Research communities can build their own digital labs with Australian innovation: Galaxy Labs Engine

The Galaxy Labs Engine has been described in a new paper, including how it supports the easy creation of tailored research environments. Several domain-specific portals have now been generated on Galaxy Australia that guide researchers through curated and globally synchronised bioinformatics analysis resources

The Galaxy Labs Engine (GLE) allows research communities to build and synchronise their own Galaxy Labs, which guide users through curated tools, workflows, and training resources. These bespoke interfaces are especially helpful for researchers who are new to the analytical methods or technologies specific to the domain. 

Galaxy Labs Engine logo on a blue background

Galaxy Labs are an extension of the established feature of ‘Galaxy Flavours’, subdomains which offer curated content for specific research domains. However, these subdomains have been limited by having static deployments, being difficult to replicate across servers, and often provide inconsistent user interfaces. By separating the content from technical deployment, the engine allows research communities to build custom Labs that stay synchronised with global resources through GitHub.
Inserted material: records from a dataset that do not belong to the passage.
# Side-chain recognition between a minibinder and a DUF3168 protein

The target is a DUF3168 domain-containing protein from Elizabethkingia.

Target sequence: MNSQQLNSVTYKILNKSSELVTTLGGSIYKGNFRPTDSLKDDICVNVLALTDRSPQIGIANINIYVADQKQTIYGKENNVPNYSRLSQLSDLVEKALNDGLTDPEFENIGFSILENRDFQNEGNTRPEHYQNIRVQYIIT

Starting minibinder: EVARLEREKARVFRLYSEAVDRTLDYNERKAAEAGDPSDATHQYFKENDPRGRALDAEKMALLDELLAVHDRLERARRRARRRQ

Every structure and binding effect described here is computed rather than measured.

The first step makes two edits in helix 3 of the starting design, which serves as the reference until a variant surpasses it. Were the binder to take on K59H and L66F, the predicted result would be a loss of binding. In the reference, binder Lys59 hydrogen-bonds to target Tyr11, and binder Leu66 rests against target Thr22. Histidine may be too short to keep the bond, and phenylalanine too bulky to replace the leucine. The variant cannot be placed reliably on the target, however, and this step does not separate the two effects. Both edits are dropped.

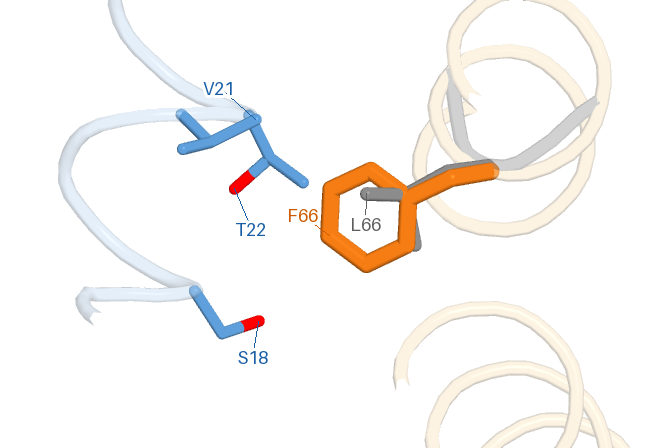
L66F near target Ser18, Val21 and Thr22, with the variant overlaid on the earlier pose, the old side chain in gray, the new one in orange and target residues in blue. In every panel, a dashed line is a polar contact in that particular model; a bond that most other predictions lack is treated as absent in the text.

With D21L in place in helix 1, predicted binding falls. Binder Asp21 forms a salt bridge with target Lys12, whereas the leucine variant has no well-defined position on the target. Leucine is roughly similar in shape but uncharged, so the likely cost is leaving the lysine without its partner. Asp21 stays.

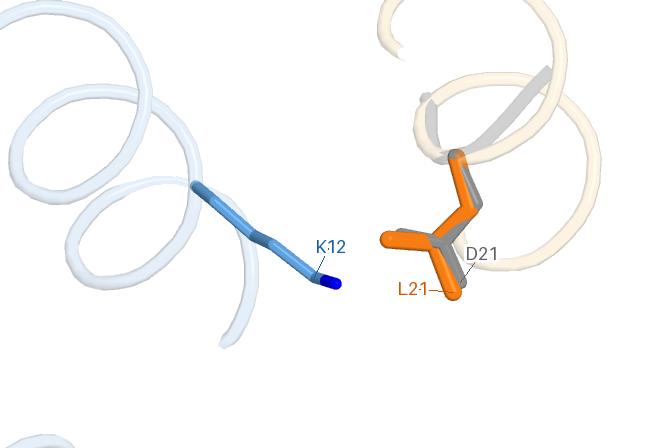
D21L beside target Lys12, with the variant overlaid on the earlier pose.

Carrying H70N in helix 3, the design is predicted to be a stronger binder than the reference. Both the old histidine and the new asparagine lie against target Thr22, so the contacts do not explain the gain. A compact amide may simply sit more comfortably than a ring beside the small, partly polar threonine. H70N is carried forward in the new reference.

Development of the GLE service was led by the Galaxy Australia team, originating from a project at the ‘Aussie Outpost’ of the ELIXIR BioHackathon Europe, hosted by Australian BioCommons in 2022. 

The GLE has been used on the Galaxy Australia server to build the Microbiology and Single cell Labs, with the eDNA Lab currently being built, joining the Genome and Proteomics Labs as part of the expanding list of pre-configured Labs available. The engine is already being employed abroad by Galaxy France for their Ecology Lab, and to encourage global collaboration all Lab content is hosted in the Galaxy Project’s Codex GitHub repository. 

Reflecting on how the team is always developing new ways to empower researchers, Galaxy Australia Product Owner Dr Gareth Price noted:

‘Our goal was to make constructing a Galaxy Lab an easy and accessible process for the whole community. Our team is already looking ahead as we finalise the deployment of an AI-assisted Lab builder, again reducing the technical barriers for researchers to start on their own Lab journey.’